YOUR ASSIGNMENT: Look below for the line with "V50E and F52I on" and the line with "F52M beside target P17, Y18 and Q21."; repeat exactly those two lines and all lines between them, but no pictures.

Data excerpts:
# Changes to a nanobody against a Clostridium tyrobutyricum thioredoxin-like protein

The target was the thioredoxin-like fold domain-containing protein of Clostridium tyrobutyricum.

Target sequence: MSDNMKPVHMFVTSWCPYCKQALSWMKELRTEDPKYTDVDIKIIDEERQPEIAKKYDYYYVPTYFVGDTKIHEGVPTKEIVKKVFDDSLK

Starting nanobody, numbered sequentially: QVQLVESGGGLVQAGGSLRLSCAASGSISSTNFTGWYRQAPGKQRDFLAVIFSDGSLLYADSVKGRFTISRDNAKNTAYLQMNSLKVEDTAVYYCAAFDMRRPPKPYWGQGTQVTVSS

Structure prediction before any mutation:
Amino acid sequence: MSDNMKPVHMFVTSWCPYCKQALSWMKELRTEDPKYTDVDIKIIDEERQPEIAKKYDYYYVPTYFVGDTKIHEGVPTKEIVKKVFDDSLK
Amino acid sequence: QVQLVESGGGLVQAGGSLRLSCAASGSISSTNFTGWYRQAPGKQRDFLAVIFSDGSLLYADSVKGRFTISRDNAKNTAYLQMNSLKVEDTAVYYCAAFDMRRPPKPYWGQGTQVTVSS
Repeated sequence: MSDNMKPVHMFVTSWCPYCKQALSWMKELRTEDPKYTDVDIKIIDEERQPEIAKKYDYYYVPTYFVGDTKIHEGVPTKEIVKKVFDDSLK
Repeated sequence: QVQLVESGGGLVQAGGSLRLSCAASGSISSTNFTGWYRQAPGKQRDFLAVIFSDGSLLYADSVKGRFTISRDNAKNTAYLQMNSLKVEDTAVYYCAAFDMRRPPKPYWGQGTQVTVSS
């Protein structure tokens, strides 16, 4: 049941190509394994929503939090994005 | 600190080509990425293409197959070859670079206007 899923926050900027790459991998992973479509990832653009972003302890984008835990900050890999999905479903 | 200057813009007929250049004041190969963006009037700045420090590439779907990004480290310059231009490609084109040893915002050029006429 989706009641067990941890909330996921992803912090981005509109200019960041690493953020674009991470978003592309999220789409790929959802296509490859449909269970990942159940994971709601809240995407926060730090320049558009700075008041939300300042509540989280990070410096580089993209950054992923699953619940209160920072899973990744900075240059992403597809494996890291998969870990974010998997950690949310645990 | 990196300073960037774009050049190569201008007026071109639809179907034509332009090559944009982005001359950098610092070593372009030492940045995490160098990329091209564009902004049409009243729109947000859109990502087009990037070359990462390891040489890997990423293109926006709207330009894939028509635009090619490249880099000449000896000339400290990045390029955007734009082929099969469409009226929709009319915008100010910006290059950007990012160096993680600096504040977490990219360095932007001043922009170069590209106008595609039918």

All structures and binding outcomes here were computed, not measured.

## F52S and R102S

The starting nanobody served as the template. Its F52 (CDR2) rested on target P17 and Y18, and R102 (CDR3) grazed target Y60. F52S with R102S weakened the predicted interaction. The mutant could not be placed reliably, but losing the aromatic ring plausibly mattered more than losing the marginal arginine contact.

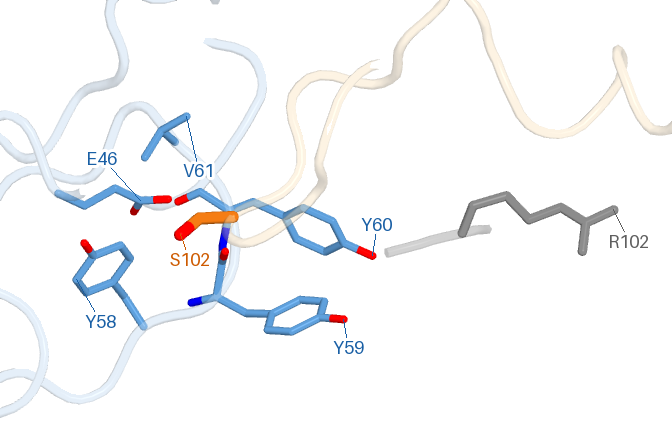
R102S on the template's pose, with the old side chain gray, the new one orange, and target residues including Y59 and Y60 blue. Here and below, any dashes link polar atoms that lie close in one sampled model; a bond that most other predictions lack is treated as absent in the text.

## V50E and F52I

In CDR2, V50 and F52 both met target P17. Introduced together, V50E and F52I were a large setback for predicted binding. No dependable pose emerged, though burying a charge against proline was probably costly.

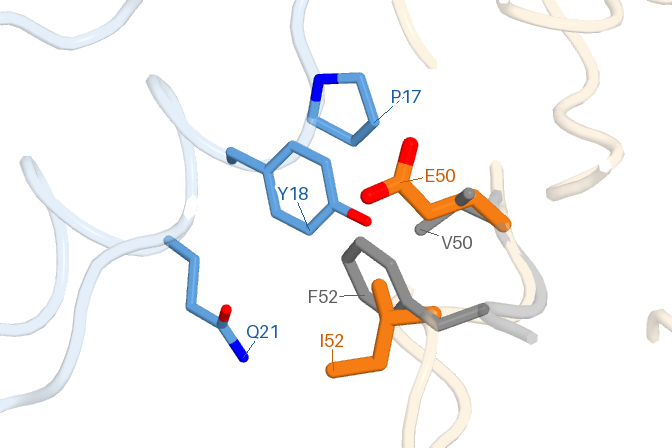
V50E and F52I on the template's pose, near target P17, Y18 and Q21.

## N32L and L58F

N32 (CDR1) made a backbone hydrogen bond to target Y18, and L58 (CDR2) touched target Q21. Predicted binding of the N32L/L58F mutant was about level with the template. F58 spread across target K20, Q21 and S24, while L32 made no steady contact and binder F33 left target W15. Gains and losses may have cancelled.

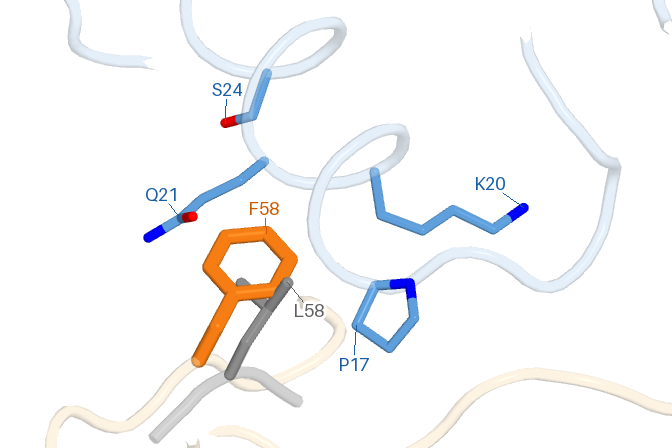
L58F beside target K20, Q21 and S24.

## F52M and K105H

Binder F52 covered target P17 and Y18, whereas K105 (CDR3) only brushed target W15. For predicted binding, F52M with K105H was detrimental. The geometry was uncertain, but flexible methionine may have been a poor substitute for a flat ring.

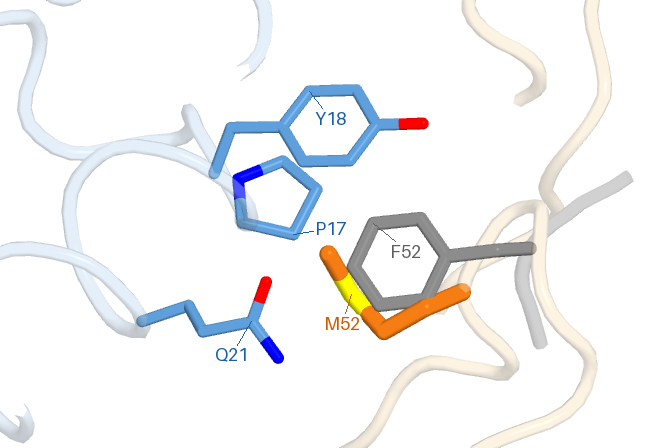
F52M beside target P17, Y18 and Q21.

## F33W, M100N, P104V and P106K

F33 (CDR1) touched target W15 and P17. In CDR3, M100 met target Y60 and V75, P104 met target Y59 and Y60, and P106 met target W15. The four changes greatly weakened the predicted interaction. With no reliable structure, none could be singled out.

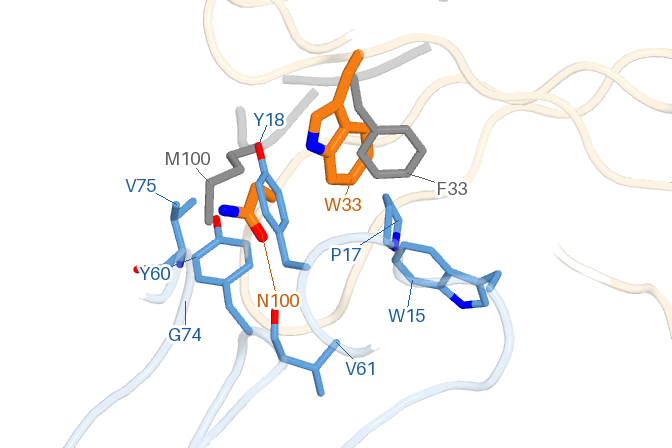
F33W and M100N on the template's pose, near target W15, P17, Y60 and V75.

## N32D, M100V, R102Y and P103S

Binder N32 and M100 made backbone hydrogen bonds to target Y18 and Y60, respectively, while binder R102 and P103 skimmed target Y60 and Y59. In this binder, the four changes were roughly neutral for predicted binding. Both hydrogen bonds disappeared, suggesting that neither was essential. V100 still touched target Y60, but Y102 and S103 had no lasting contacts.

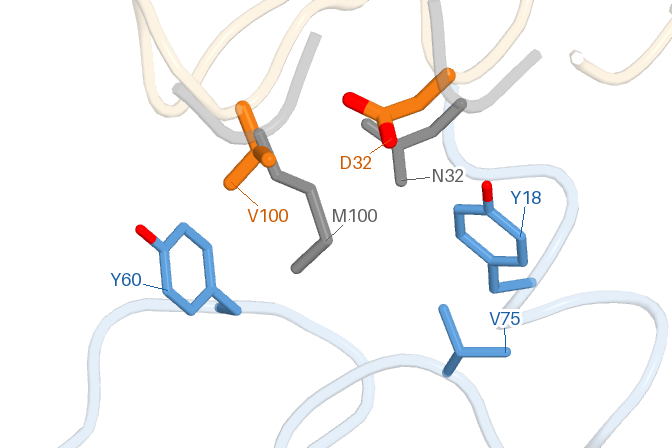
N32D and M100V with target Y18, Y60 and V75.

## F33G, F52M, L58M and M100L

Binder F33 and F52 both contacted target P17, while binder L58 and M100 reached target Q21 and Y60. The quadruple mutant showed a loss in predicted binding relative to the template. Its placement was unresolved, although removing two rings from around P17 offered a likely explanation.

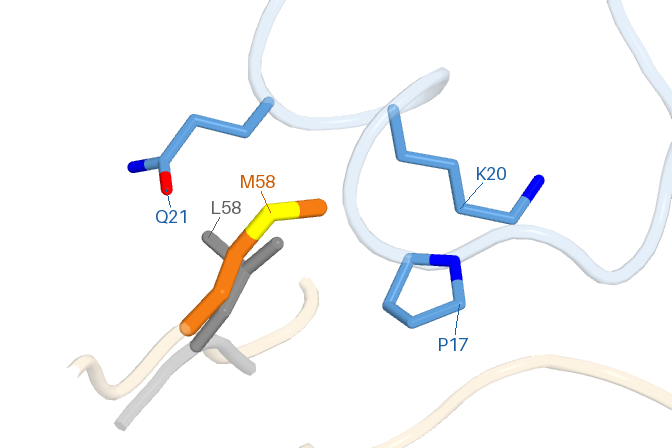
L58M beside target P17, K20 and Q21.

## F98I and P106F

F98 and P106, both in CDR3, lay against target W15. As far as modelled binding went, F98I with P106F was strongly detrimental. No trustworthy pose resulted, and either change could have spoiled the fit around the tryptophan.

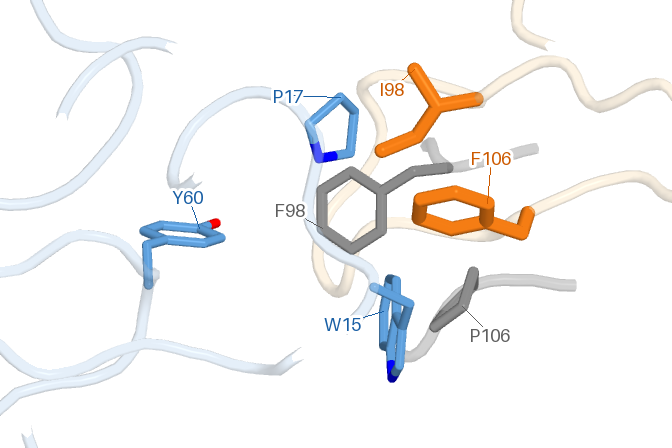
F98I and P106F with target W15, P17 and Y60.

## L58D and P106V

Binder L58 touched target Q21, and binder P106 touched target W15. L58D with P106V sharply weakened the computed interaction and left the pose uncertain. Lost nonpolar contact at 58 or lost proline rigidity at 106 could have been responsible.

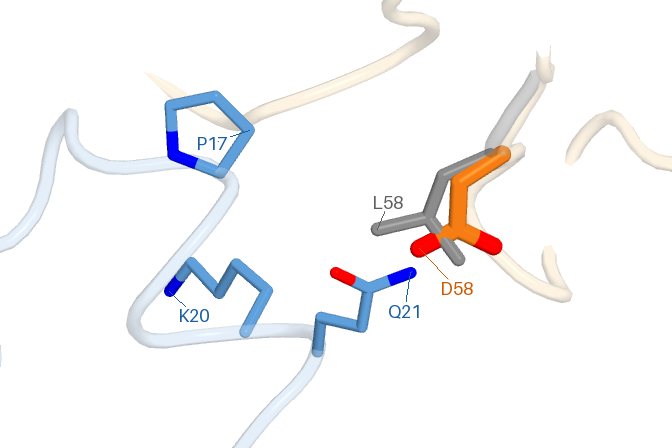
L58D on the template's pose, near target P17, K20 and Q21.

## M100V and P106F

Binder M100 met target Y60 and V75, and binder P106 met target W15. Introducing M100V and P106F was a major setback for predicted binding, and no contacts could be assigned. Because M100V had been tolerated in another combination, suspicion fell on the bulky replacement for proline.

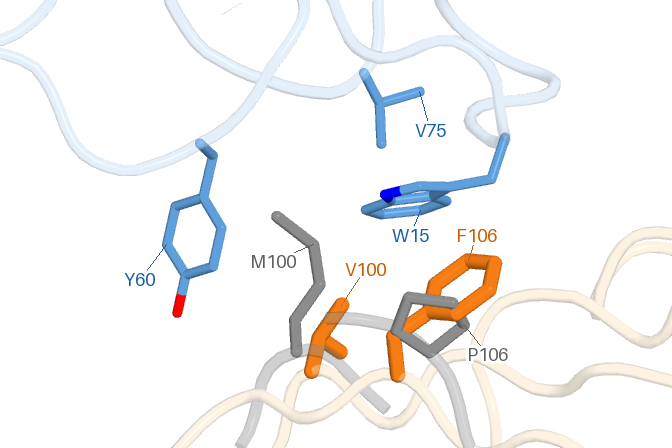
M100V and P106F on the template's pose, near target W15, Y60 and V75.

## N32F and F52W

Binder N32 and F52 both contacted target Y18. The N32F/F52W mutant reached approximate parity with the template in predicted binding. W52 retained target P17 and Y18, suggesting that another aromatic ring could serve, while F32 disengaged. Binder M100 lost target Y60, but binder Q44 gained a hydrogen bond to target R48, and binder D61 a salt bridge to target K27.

RESULT OF THE TASK:
V50E and F52I on the template's pose, near target P17, Y18 and Q21.

## N32L and L58F

N32 (CDR1) made a backbone hydrogen bond to target Y18, and L58 (CDR2) touched target Q21. Predicted binding of the N32L/L58F mutant was about level with the template. F58 spread across target K20, Q21 and S24, while L32 made no steady contact and binder F33 left target W15. Gains and losses may have cancelled.

L58F beside target K20, Q21 and S24.

## F52M and K105H

Binder F52 covered target P17 and Y18, whereas K105 (CDR3) only brushed target W15. For predicted binding, F52M with K105H was detrimental. The geometry was uncertain, but flexible methionine may have been a poor substitute for a flat ring.

F52M beside target P17, Y18 and Q21.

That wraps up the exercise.